Dhaka,

27 July 2024


Fireworks, weapons light skies as world enters 2024

World Desk

Published: 10:32, 1 January 2024

Fireworks, weapons light skies as world enters 2024

Photo: Collected

Fireworks illuminated skies over Paris, Rio and Sydney to celebrate the entry to 2024, while in Israel, Gaza and Ukraine, rockets and strikes marked the year's earliest hours.

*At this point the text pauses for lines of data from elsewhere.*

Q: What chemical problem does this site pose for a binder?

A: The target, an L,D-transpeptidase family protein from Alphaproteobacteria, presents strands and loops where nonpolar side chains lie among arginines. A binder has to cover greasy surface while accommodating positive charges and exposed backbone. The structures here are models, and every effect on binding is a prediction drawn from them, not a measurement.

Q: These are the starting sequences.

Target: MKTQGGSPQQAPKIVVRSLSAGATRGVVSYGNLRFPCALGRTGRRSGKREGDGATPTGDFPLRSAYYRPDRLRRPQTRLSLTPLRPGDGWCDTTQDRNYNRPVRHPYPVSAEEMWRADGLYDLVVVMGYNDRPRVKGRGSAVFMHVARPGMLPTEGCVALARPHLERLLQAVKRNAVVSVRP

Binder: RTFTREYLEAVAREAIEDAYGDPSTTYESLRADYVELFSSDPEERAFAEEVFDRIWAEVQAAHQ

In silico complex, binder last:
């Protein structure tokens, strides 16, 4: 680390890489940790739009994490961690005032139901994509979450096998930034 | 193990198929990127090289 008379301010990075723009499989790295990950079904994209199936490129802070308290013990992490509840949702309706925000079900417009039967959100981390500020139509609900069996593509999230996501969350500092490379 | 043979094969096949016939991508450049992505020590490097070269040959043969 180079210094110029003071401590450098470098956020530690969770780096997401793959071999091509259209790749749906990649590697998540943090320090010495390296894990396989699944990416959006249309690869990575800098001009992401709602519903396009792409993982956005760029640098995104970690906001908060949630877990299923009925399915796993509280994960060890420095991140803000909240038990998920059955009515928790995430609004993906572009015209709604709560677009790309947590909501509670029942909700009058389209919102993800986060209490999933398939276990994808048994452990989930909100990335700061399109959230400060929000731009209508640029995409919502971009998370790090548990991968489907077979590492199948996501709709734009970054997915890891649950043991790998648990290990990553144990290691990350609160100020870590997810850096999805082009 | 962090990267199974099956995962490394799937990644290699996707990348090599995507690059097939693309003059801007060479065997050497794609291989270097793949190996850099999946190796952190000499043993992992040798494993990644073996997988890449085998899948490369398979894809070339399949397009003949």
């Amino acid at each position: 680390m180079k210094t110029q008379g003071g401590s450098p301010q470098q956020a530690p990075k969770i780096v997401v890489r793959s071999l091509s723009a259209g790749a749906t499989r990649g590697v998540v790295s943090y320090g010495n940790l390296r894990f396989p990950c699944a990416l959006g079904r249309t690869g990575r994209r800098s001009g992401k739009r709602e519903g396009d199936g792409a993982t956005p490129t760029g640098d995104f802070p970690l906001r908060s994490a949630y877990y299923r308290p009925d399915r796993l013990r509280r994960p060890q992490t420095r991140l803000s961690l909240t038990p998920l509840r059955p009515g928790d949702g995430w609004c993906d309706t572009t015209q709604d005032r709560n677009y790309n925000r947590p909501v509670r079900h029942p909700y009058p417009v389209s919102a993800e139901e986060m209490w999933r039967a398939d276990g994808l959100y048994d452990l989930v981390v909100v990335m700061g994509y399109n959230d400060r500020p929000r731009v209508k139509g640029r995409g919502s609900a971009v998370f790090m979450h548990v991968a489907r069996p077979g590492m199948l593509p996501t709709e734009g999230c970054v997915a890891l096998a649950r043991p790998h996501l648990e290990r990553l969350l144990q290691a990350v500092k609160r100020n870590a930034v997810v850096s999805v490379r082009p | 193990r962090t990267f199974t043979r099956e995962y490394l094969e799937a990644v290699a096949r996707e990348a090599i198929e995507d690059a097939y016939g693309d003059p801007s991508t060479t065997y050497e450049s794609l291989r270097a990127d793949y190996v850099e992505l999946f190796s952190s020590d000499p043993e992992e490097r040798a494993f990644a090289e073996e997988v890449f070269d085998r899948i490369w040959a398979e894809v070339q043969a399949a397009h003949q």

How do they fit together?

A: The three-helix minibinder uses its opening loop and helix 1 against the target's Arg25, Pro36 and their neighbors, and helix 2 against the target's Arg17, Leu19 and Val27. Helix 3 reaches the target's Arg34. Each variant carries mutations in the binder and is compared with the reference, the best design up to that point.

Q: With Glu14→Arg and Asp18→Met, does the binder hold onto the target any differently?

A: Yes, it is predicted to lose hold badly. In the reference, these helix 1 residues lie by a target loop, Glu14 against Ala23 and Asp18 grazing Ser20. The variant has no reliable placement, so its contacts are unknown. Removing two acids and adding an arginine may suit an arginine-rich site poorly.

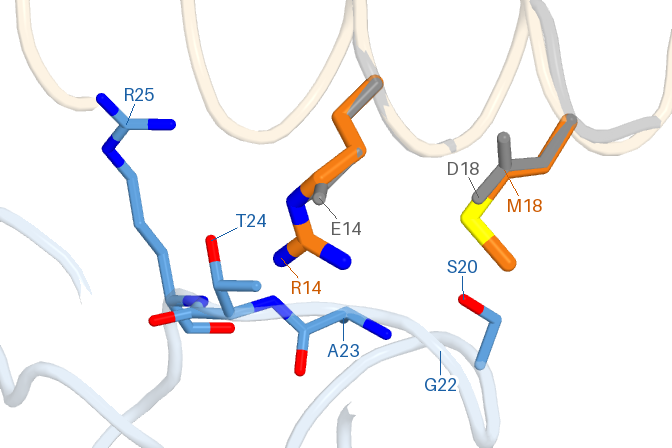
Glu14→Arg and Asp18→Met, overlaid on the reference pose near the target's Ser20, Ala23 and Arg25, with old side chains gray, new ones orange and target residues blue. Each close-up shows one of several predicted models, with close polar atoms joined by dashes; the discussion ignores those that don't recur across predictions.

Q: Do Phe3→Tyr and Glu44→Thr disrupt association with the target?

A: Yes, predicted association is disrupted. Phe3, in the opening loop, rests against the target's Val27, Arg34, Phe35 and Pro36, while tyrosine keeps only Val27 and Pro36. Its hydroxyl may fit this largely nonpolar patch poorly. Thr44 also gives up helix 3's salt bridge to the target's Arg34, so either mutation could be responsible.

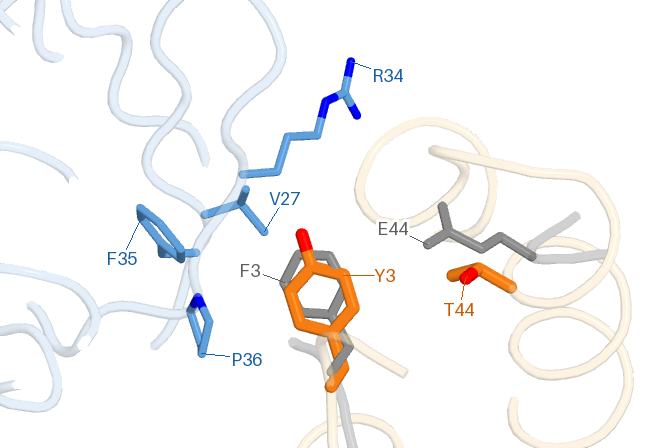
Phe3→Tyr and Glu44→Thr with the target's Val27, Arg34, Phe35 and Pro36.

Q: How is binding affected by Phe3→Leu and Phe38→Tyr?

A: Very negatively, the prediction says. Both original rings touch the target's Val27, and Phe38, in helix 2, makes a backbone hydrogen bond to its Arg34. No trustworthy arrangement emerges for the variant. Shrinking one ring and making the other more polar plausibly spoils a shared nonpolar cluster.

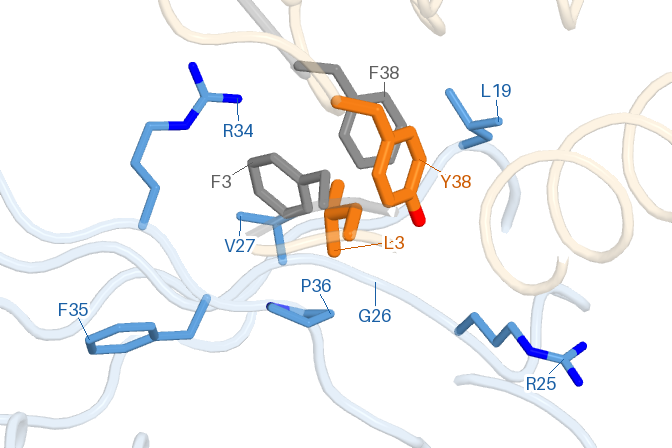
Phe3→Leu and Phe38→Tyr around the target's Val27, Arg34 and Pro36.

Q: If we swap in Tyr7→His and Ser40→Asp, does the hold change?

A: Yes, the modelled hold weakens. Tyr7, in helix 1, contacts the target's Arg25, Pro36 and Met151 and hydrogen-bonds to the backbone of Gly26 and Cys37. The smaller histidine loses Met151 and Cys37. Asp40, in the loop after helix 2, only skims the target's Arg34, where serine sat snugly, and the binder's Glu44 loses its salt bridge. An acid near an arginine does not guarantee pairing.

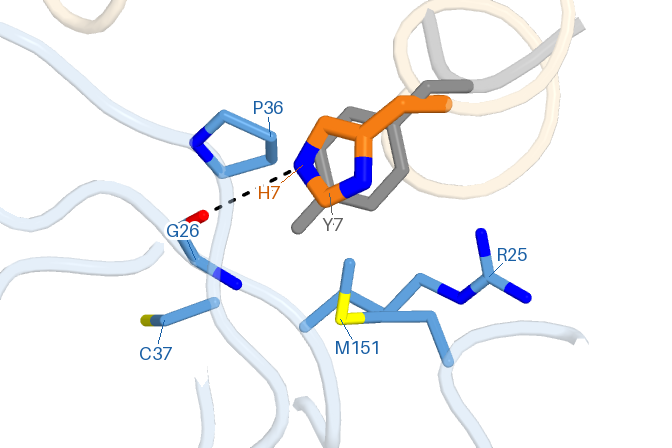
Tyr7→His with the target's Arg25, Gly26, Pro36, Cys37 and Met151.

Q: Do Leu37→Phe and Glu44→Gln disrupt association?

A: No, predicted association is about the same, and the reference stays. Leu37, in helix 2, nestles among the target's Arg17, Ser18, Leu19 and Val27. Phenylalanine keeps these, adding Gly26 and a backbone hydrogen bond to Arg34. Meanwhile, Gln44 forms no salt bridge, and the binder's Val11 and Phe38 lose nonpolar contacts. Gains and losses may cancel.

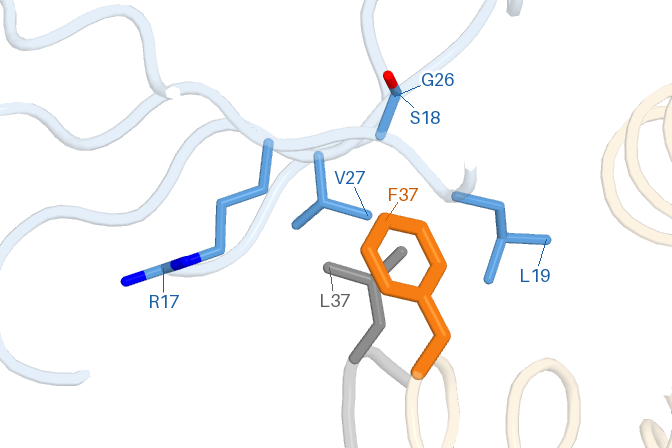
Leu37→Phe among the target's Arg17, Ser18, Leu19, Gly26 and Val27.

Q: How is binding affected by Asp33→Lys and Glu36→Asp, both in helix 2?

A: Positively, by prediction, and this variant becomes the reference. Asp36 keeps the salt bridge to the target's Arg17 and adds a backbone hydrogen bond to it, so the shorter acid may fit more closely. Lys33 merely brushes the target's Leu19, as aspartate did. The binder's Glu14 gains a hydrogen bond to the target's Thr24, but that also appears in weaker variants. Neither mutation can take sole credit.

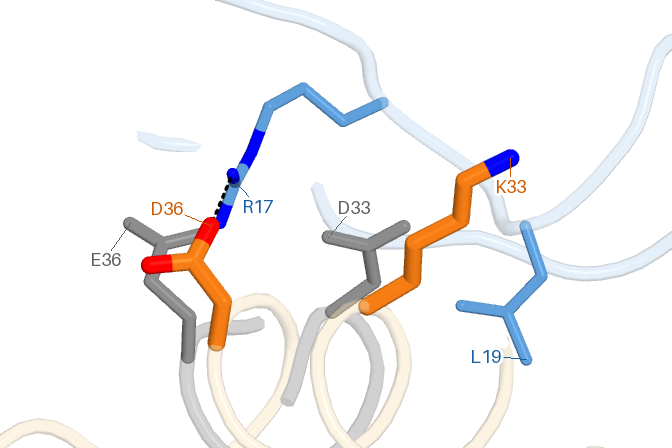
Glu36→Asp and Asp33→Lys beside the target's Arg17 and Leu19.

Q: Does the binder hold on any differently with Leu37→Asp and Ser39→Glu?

 Much of the world's population -- now more than eight billion -- is hoping to shake off high living costs and global tumult in 2024, which will bring elections concerning half the world's population and the Paris Olympics.
 
   But with the new year barely started there were already ominous signs: at the stroke of midnight in Gaza a barrage of rockets was fired towards Israel -- a twisted reflection of the fireworks lighting up night skies elsewhere
around the world.
 
   In New York City, thousands of visitors lined up for a chance to see the annual dropping of a giant illuminated ball in Times Square.
 
   Nearby stallholders hawked vuvuzelas and 2024-branded hats as police fanned out across central Manhattan, towing suspicious cars, closing roads and manning a ring of steel screening would-be revelers.
 
   Hours earlier, more than a million partygoers had packed in around the harbor in Sydney, the self-proclaimed "New Year's capital of the world," to watch eight tonnes of fireworks.
 
   Pyrotechnics also illuminated the skies in Auckland, Hong Kong, Manila and Jakarta.
 
   Nudist bathers wearing Santa hats waded into the mild waters of southern France, while revelers danced in the streets in Greece's Thessaloniki.
 
   In Denmark, popular Queen Margrethe II, Europe's longest-serving monarch, chose her New Year's Eve address to announce her coming abdication.
 
   The 83-year-old monarch will step down in favor of her son, Crown Prince Frederik, after 52 years on the throne.
 
   The last 12 months brought "Barbenheimer" to the box office, a proliferation of human-seeming artificial intelligence tools, and a world- first whole-eye transplant.
 
   India outgrew China as the world's most populous country, and then became the first nation to land an unmanned craft on the Moon's south pole.
 
   It was also the hottest year since records began in 1880, with a spate of climate-fuelled disasters striking across the world.
 
   Fans bade adieu to "Queen of Rock 'n' Roll" Tina Turner, "Friends" actor Matthew Perry, hell-raising Anglo-Irish songsmith Shane MacGowan, and master dystopian novelist Cormac McCarthy. - Rebuilding -
 
   2023 will be remembered for war in the Middle East, after Hamas's unprecedented October 7 raids on southern Israel and Israel's ferocious reprisals on Gaza.
 
   The United Nations estimates that almost two million Gazans have been displaced since Israel's siege began, or about 85 percent of the peacetime population.
 
   With once-bustling Gaza City neighborhoods reduced to rubble, there were few places left to mark the new year -- and fewer loved ones to celebrate with.